Saturday, April 24, 2010

First Reit posts 1.3% rise in distributable income in Q1 to $5.25m

FIRST Real Estate Investment Trust (First Reit) has posted a 1.3 per cent year-on-year rise in distributable income for its first quarter to $5.25 million, its manager Bowsprit Capital Corporation said yesterday.

Distribution per unit (DPU) for the quarter ended March 31 rose 1.1 per cent to 1.9 cents from 1.88 cents a year earlier.

Using an annualised DPU of 7.71 cents, distribution yield for the quarter is 8.9 per cent based on the Reit's closing price of 86.5 cents on April 21. First Reit will close its books at the end of the trading day on May 3 and pay out the distribution entitled to unitholders on May 27.

Its gross revenue increased 0.6 per cent to $7.5 million, while net property income inched up by 0.3 per cent to $7.34 million from the year-ago period.

Bowsprit Capital said that the marginal increase in gross revenue resulted from the deferment of rental income from its Adam Road Hospital property, which is undergoing redevelopment for a cancer centre under the name Pacific Cancer Centre @ Adam Road. This partly offset the higher rental income that was received from First Reit's Indonesia properties.

Including the deferred rental income, the Reit's gross revenue would have increased by 4.6 per cent to $7.7 million, said Bowsprit in a statement.

Late last month, Bowsprit said that it will expand its investment policy to include, among other things, medical clinics, pharmacies, laboratories and diagnostic facilities.

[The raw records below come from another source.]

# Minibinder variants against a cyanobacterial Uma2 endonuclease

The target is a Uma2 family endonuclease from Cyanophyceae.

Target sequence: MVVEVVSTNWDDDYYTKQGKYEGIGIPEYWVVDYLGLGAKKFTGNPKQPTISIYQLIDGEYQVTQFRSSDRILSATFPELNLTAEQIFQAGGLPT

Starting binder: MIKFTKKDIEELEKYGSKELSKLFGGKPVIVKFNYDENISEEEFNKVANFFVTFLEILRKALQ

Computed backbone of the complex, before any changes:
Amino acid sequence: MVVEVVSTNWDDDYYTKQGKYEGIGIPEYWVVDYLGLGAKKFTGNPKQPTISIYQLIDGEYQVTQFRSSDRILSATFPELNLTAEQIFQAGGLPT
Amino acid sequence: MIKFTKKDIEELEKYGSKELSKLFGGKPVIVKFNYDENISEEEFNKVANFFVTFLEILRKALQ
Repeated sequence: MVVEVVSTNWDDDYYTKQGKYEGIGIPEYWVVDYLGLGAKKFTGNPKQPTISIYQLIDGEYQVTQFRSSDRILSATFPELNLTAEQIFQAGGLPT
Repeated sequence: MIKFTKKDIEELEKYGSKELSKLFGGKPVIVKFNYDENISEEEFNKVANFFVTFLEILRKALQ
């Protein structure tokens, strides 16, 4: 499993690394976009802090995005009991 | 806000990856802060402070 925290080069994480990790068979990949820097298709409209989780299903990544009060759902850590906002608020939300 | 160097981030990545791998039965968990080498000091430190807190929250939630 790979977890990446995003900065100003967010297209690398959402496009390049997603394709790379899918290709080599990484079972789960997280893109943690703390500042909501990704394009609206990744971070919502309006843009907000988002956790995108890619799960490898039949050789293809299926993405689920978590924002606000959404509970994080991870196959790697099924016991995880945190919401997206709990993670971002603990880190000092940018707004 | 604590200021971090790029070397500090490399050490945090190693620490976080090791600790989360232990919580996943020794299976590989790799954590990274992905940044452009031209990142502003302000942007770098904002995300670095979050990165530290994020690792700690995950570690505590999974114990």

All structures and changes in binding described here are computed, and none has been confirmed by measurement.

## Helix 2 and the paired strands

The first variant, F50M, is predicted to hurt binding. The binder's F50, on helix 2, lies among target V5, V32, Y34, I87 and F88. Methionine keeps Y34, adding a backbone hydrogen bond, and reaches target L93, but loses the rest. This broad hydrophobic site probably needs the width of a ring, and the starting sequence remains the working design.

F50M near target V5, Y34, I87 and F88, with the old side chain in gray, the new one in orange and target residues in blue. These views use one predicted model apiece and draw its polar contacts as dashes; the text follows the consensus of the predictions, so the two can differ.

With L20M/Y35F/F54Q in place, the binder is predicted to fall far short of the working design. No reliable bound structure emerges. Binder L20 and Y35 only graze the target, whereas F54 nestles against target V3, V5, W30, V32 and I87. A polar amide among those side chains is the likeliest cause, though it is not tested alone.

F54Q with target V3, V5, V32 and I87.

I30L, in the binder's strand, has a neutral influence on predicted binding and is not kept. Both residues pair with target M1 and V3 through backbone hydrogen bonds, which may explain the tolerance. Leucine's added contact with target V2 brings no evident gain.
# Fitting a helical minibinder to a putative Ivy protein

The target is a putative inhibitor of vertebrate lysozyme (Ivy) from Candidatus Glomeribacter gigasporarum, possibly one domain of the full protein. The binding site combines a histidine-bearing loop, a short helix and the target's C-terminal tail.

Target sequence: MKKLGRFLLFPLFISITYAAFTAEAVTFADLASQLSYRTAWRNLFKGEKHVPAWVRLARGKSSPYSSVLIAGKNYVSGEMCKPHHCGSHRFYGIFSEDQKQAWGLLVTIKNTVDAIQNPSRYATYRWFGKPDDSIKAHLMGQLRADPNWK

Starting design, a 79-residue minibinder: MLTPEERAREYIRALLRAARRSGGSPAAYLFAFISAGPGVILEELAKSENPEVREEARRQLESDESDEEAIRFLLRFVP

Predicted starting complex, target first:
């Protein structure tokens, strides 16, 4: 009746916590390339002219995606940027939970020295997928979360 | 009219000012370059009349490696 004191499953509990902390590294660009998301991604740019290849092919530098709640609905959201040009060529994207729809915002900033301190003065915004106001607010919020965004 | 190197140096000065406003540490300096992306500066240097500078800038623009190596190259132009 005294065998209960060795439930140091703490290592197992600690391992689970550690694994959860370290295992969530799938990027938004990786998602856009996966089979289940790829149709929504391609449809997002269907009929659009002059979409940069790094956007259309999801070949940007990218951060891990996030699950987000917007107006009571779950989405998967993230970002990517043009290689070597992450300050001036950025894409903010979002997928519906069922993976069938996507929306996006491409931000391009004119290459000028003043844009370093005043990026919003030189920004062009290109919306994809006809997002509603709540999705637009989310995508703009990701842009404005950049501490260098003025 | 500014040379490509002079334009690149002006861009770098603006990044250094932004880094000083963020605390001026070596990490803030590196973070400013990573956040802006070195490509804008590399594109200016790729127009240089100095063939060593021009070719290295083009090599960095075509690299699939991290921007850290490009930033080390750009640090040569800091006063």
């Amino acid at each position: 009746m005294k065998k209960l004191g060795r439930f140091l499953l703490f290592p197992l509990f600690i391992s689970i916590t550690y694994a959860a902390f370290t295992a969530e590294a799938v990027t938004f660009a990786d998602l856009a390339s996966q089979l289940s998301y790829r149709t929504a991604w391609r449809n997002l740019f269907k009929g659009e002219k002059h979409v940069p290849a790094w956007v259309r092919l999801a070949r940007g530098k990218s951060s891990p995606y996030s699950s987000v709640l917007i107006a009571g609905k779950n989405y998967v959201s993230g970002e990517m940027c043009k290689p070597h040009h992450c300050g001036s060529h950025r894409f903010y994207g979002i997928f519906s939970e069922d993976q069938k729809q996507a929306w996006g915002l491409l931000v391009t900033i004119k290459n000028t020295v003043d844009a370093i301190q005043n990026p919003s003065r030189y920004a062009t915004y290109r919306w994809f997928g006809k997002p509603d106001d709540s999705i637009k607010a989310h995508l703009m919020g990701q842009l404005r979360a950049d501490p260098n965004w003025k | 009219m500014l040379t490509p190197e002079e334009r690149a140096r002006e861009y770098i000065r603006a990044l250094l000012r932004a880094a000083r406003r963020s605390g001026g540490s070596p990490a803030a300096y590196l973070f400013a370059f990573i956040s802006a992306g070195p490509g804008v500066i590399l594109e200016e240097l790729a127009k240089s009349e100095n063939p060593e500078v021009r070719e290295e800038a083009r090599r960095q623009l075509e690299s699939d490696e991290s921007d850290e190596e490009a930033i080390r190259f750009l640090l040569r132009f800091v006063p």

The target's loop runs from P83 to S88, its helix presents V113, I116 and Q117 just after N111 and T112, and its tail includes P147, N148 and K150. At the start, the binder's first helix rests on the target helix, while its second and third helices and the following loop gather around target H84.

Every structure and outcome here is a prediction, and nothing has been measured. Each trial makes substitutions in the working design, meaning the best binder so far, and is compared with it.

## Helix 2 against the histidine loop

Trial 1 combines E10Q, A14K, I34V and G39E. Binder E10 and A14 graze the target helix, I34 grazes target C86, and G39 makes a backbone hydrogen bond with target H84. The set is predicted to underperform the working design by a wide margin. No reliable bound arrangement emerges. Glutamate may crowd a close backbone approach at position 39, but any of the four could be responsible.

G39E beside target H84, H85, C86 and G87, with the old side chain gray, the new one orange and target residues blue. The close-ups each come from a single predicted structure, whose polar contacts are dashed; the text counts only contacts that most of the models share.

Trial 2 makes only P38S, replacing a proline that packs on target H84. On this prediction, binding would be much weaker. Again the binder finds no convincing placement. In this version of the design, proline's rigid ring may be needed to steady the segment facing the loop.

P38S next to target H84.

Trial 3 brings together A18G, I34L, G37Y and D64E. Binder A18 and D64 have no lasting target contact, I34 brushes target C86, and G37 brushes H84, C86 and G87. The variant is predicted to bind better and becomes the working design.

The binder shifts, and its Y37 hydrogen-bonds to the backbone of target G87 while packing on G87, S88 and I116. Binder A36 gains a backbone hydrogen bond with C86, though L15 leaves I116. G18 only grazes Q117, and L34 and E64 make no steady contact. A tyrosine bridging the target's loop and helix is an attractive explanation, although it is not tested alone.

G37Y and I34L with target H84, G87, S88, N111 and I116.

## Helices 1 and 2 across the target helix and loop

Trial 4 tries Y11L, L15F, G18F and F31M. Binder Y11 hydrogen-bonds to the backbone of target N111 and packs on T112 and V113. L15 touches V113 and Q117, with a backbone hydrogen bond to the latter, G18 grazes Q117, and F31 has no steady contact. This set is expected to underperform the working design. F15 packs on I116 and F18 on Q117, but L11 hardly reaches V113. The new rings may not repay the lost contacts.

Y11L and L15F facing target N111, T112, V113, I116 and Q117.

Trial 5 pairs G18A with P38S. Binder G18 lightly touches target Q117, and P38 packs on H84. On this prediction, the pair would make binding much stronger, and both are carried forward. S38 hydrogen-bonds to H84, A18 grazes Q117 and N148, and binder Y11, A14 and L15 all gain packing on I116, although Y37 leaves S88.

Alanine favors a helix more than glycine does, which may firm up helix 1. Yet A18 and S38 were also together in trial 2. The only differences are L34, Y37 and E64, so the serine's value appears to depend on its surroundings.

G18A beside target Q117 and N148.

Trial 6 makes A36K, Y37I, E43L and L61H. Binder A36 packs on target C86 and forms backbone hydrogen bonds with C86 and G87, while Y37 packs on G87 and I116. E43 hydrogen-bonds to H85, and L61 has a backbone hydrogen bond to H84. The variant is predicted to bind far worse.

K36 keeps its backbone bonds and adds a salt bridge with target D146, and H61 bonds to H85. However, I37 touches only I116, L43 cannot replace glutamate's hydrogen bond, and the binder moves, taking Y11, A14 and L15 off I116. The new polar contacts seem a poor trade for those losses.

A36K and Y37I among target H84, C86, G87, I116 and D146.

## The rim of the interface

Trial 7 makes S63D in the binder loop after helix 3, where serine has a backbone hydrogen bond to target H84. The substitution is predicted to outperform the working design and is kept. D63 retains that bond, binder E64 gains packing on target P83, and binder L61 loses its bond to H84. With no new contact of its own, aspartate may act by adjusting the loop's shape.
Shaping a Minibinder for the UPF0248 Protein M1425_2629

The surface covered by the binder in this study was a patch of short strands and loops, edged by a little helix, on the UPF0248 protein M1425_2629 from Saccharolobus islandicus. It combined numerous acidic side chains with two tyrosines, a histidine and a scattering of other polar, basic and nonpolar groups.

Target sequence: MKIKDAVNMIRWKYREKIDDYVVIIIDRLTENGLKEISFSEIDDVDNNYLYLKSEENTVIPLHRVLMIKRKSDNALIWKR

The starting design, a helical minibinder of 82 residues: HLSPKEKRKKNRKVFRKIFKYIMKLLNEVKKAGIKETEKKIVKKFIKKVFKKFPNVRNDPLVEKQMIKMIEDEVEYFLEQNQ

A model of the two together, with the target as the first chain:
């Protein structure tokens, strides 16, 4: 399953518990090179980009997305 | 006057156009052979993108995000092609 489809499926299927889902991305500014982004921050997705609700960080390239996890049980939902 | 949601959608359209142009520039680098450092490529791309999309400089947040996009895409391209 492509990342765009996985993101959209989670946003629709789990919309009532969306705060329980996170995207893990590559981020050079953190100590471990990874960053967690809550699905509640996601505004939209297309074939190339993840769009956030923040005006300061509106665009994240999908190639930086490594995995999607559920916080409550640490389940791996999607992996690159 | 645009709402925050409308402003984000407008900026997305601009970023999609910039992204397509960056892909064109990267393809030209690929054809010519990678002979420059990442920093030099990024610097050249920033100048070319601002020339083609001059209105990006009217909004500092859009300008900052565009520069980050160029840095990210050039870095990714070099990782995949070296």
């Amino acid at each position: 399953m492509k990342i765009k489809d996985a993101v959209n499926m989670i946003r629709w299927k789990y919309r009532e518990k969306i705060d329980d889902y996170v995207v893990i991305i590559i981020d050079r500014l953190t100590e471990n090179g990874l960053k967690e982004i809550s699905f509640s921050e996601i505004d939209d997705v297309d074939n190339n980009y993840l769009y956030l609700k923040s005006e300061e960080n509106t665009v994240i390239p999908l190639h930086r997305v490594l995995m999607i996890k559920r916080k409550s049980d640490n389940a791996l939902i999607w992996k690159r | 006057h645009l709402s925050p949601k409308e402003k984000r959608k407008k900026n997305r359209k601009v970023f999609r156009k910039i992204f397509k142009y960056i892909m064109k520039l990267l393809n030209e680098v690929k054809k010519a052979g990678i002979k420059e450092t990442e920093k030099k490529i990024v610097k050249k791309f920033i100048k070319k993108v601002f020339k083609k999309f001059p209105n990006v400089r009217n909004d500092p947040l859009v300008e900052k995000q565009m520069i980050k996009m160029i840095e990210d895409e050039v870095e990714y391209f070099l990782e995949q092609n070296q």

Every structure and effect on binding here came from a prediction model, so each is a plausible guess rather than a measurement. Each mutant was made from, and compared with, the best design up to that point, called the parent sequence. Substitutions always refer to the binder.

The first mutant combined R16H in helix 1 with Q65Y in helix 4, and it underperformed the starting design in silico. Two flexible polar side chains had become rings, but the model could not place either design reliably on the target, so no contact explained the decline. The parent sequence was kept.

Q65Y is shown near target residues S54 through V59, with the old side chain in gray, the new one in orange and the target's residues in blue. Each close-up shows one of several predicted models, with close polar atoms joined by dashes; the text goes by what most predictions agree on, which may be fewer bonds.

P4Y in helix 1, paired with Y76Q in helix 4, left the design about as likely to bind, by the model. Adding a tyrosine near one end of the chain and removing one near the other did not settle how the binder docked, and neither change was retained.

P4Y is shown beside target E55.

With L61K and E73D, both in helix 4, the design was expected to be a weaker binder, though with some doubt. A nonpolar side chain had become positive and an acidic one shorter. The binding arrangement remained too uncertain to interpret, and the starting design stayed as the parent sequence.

It will also include real estate and real estate-related assets that are used in areas like healthcare research, education, lifestyle and wellness management, manufacture, drugs and other healthcare goods and devices. Its current investment policy is to own and invest in real estate and real estate-related assets in Asia that are primarily used for healthcare and healthcare-related purposes.

The expanded policy will come into play from May 2.

Said Bowsprit's chief executive Ronnie Tan on the expanded investment policy: 'The broader mandate will enable us to invest in a wider range of income-producing assets within the healthcare sector. The increased spread and diversity will enable us to improve the stability of returns to First Reit's unitholders.'

On top of the expansion of its investment policy, Bowsprit is looking to create more value-add for unitholders by making more investments in Indonesia.

'We also look forward to more investment opportunities from our sponsor, Lippo Karawaci, which has a pipeline of healthcare assets in Indonesia. Some of these may prove to be suitable and yield-accretive acquisitions for First Reit,' said Dr Tan.

He added that First Reit is unlikely to jump into China even though it is a market that offers vast opportunities.

'China is another market that offers much potential. But presently it looks like any healthcare asset acquisition there will require more evaluation and restructuring work for it to be able to meet First Reit's criteria.'

First Reit's current portfolio is made up of eight properties located in Indonesia and Singapore. In Indonesia, it has three hospitals under the Siloam Group name and a hotel. Its Singapore properties are made up of three nursing homes and the Pacific Cancer Center @ Adam Road, which will be completed by the middle of next year.

First Reit will keep to its payout policy of 100 per cent of distributable income for FY2010.

Yesterday, First Reit shares rose 0.6 per cent, or half a cent, to 87 cents.